▶ WORK TASK:
Begin at the line below that holds "F102L near target" and end at the line that holds "A58R beside target P53 and E54.", transcribing each line exactly and skipping any picture.

BEGIN DATA FOR THIS EXERCISE

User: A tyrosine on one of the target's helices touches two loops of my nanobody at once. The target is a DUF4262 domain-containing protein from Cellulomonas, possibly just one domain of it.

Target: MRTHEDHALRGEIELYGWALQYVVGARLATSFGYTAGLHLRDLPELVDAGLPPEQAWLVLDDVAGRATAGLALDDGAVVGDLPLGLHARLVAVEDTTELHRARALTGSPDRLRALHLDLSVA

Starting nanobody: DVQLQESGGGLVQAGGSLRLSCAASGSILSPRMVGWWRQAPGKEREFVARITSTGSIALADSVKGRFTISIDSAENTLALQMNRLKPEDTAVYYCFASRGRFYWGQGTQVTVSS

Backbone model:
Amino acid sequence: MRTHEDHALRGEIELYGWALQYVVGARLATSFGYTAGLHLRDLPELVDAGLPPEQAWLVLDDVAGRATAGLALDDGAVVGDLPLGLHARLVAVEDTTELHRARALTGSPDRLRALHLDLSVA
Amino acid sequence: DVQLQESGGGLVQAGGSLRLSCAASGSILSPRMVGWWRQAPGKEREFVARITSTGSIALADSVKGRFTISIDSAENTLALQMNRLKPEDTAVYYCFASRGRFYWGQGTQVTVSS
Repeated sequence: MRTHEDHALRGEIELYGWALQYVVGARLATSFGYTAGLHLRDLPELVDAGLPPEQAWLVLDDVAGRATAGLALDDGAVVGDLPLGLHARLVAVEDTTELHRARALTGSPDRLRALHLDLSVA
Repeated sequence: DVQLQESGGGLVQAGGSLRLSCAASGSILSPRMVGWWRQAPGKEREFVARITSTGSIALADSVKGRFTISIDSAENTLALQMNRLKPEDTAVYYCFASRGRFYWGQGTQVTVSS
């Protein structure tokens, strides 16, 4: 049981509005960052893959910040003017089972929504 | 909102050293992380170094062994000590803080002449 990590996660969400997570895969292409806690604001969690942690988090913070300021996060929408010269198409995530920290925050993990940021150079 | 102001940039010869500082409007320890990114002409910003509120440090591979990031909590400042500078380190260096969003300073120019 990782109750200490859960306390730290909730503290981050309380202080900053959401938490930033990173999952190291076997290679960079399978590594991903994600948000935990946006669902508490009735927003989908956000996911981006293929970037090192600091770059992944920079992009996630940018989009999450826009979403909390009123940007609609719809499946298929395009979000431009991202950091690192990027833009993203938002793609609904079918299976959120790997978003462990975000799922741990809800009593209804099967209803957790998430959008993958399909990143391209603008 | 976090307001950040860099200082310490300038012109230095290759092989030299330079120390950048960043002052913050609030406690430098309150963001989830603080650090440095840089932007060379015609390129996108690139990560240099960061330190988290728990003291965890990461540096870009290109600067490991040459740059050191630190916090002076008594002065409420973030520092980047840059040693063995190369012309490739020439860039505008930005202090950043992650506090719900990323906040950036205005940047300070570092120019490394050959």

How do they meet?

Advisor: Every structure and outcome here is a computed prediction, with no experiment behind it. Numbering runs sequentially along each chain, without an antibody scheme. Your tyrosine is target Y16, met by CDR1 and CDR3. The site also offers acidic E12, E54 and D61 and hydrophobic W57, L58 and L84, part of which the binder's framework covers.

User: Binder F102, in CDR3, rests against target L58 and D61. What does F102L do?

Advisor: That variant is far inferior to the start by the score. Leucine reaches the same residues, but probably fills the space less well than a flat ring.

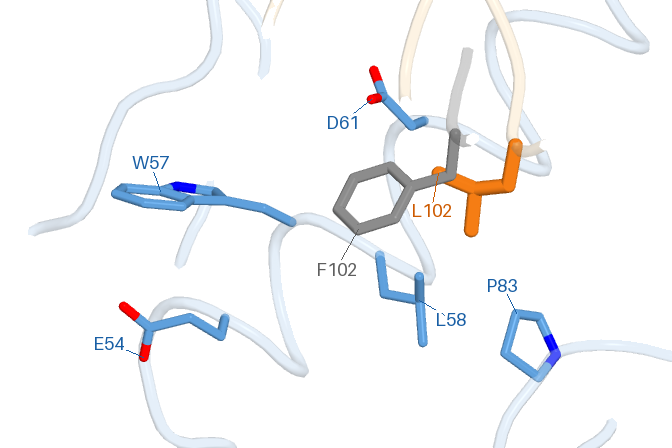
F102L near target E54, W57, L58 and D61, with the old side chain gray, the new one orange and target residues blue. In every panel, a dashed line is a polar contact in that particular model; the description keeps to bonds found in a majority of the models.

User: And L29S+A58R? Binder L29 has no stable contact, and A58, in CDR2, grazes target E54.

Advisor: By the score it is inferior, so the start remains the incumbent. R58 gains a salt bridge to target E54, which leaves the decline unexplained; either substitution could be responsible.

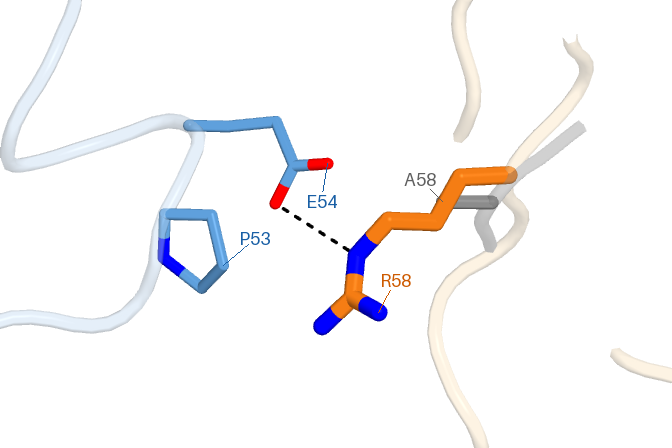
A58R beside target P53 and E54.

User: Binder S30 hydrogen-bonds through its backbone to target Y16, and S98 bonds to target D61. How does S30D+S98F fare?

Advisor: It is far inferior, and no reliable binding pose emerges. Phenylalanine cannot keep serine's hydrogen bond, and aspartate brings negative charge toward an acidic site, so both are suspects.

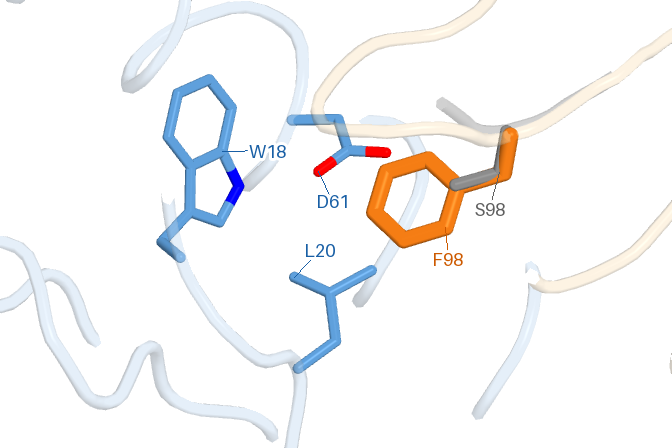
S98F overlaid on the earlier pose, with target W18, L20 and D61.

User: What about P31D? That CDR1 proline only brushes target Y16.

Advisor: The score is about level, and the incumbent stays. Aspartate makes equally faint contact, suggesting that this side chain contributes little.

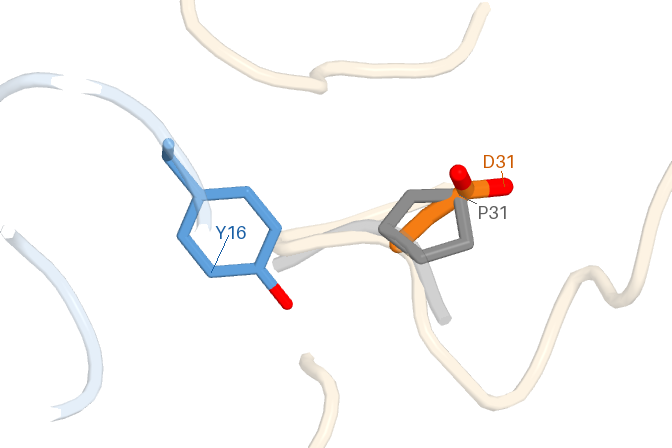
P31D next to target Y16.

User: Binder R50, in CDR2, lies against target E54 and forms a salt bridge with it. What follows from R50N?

END DATA FOR THIS EXERCISE

▶ RESULT FOR THIS TASK:
F102L near target E54, W57, L58 and D61, with the old side chain gray, the new one orange and target residues blue. In every panel, a dashed line is a polar contact in that particular model; the description keeps to bonds found in a majority of the models.

User: And L29S+A58R? Binder L29 has no stable contact, and A58, in CDR2, grazes target E54.

Advisor: By the score it is inferior, so the start remains the incumbent. R58 gains a salt bridge to target E54, which leaves the decline unexplained; either substitution could be responsible.

A58R beside target P53 and E54.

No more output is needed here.